Journalist Evan Urquhart was one of a handful of trans people in the court on December 4, 2024, for the arguments. As he watched, he wrote, “Trans stories, and the lives of ordinary trans people, kept coming back to my mind, as I listened to nine cisgender justices debate with two cis lawyers and Chase Strangio about the finer points of what does and does not constitute a law that makes sex-based classifications.”
Those “ordinary trans people” gathered virtually and in person to watch Strangio make history and assess the potential outcome of a case that will have lasting consequences on both transgender and sex-based discrimination. Outside the court, trans people and advocates were bundled tight and practically huddled together to protect themselves against the bitter cold.
After the arguments ended, Strangio left the court and told hundreds of trans folks and allies, “I know we have been the subject of relentless and unjustified attack. But here is the thing, we are in it together.” I watched this clip much later, after an exhausting day of reporting and speaking on trans rights. And even though I am proudly out and surrounded and supported by my trans community, my work in covering the attacks on trans rights—much like being a lawyer championing these issues—can be draining.

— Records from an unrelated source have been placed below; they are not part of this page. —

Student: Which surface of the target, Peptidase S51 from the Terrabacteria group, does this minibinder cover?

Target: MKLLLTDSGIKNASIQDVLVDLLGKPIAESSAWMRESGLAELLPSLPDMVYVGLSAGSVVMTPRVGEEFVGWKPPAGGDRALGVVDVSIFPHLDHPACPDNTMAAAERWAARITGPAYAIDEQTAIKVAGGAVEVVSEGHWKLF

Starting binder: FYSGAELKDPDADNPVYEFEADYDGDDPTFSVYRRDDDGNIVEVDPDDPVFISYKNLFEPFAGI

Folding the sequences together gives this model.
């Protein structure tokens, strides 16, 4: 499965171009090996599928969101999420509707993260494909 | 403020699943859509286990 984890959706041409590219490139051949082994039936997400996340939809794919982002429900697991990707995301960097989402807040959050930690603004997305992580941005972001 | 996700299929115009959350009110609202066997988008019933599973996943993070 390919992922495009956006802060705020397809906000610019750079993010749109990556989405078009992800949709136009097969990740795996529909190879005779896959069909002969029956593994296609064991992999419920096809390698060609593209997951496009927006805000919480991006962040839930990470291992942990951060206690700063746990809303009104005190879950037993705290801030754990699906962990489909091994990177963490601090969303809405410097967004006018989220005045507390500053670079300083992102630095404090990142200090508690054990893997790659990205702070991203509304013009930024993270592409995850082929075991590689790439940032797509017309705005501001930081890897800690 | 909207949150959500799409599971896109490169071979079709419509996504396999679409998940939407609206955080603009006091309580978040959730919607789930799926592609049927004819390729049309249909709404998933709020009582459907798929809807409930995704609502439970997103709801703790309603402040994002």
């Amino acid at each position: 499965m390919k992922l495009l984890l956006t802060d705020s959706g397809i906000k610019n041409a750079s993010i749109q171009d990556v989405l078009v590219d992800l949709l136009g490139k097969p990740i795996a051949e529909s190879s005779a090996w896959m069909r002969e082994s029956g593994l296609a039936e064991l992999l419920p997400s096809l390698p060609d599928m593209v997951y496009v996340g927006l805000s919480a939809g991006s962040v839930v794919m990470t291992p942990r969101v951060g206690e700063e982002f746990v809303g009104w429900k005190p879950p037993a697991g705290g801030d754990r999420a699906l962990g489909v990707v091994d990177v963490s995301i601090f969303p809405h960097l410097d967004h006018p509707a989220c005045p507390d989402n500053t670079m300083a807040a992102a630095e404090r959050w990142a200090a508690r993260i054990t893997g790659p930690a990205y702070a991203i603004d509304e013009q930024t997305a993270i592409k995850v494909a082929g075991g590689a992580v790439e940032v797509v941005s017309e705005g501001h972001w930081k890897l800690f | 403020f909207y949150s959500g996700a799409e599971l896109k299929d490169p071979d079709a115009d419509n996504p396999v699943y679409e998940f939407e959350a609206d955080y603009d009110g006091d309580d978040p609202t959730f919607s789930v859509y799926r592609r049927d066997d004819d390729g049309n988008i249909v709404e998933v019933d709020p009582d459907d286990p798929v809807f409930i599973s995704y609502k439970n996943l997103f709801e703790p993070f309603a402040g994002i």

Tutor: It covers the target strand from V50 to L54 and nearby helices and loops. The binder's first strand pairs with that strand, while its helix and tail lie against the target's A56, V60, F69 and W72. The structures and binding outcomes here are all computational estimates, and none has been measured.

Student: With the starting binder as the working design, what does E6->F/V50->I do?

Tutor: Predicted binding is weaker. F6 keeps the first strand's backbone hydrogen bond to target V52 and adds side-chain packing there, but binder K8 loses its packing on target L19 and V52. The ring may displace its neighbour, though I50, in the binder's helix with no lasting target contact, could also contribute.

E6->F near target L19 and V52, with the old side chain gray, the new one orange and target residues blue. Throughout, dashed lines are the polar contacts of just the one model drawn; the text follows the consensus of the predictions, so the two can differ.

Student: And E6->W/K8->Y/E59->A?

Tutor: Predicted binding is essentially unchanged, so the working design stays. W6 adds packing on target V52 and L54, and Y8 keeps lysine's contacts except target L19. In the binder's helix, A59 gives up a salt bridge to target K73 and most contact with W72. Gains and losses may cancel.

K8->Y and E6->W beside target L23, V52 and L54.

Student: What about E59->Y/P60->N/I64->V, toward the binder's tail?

No matter how the case is resolved—which looks bleak amid a conservative majority—Strangio bravely living his truth remains one of the most powerful aspects of the day in and outside the Supreme Court. “If nothing else, I’ve lived this health care. It has enabled me to stand before them at that lectern,” he told New York magazine before the arguments. “So that is a truth that is undeniable, that will be present in the courtroom, that certainly the other trans people who will be present in the courtroom will understand.”
As we await the assaults on our identity that are sure to come, knowing he’s around offers me the same reassurance as when I was a teenager. Strangio just makes me feel braver. “I love being trans,” he said to the crowd outside the Supreme Court. “I love being with you. And we are going to take care of each other.”